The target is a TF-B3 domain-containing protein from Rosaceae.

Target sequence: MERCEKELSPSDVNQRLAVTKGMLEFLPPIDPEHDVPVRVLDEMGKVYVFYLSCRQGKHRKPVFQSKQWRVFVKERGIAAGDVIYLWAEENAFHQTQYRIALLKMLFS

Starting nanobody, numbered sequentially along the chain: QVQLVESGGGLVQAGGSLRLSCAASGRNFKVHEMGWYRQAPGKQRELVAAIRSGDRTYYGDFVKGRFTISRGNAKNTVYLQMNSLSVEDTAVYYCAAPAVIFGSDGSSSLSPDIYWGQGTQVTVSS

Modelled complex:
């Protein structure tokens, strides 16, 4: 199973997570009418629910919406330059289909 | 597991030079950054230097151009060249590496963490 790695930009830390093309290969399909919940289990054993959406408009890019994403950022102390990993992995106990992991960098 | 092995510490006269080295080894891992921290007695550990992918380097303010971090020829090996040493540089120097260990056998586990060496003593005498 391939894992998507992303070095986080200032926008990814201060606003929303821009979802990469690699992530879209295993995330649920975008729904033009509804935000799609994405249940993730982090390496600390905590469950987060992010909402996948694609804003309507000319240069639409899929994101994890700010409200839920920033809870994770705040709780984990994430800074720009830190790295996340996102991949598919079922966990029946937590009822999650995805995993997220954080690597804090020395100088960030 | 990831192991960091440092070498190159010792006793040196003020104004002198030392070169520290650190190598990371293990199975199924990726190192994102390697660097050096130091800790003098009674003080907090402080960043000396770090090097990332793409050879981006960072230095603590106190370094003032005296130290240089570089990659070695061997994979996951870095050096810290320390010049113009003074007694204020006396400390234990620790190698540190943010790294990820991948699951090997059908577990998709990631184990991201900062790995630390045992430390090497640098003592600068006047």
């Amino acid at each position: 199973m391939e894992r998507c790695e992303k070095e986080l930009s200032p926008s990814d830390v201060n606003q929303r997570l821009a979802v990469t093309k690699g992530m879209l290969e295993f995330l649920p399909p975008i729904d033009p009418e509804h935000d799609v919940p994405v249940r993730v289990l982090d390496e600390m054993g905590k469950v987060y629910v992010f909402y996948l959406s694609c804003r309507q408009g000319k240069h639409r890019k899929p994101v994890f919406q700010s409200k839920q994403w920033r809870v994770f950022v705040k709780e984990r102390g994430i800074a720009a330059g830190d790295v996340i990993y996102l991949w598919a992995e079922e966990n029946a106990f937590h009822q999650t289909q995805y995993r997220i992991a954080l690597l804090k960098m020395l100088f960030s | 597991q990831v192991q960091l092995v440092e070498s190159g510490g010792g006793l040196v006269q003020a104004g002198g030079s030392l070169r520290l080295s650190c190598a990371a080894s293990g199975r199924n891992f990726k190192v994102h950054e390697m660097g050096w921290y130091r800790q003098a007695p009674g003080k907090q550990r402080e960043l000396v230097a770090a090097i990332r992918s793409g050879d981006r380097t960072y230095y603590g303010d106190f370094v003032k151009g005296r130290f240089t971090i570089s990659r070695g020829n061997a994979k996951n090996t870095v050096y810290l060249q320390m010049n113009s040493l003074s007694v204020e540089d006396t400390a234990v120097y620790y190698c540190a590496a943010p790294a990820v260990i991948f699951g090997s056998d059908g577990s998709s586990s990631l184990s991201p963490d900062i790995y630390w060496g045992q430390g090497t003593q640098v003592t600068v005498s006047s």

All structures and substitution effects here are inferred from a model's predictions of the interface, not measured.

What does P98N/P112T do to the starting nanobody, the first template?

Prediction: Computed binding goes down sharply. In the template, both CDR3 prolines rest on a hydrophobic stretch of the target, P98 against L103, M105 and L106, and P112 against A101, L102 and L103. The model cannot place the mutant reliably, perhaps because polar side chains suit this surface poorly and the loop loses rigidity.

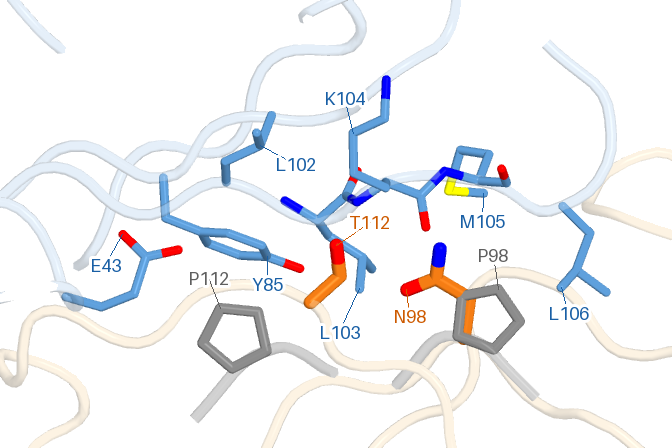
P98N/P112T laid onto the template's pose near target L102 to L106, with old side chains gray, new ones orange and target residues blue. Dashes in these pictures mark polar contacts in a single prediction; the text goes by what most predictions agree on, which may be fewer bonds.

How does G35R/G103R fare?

======

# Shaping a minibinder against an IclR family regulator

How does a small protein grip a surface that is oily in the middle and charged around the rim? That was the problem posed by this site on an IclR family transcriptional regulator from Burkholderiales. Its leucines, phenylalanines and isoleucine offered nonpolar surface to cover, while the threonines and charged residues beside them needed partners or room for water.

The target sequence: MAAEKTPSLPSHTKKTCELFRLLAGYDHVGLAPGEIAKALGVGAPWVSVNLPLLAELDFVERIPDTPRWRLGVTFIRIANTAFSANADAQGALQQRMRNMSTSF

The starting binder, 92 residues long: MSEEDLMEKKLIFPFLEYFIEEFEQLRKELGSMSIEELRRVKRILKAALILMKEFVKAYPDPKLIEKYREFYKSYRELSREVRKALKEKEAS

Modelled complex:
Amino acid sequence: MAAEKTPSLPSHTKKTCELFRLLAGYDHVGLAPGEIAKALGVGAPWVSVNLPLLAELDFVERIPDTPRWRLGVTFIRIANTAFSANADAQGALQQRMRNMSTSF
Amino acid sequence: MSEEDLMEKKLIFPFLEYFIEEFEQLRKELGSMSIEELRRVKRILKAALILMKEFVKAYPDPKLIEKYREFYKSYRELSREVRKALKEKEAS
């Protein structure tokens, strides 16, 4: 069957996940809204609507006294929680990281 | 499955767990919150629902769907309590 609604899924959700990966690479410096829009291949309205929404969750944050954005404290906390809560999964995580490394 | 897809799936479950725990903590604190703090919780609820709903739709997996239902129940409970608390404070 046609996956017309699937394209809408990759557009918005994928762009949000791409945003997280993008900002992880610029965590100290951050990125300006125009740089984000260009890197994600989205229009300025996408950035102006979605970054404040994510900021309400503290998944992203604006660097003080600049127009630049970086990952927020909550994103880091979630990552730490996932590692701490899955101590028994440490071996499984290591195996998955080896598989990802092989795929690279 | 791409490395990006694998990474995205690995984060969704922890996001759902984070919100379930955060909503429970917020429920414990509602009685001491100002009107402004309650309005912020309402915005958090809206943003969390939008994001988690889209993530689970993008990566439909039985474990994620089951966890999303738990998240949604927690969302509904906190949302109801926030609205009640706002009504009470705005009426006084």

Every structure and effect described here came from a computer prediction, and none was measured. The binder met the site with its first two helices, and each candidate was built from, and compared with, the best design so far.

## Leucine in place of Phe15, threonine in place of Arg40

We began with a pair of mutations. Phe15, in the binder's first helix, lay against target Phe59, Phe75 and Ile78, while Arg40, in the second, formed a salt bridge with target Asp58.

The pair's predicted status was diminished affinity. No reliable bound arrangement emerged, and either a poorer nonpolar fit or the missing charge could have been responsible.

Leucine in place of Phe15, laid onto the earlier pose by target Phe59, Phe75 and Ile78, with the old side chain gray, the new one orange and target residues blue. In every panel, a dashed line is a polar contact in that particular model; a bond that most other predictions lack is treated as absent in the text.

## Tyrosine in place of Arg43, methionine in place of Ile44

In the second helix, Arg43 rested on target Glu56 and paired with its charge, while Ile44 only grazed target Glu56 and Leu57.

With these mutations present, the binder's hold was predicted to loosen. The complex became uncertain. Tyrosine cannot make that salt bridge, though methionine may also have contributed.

======

Task statement: Report each line above that includes the string "helix".

Response for this exercise:
We began with a pair of mutations. Phe15, in the binder's first helix, lay against target Phe59, Phe75 and Ile78, while Arg40, in the second, formed a salt bridge with target Asp58.
In the second helix, Arg43 rested on target Glu56 and paired with its charge, while Ile44 only grazed target Glu56 and Leu57.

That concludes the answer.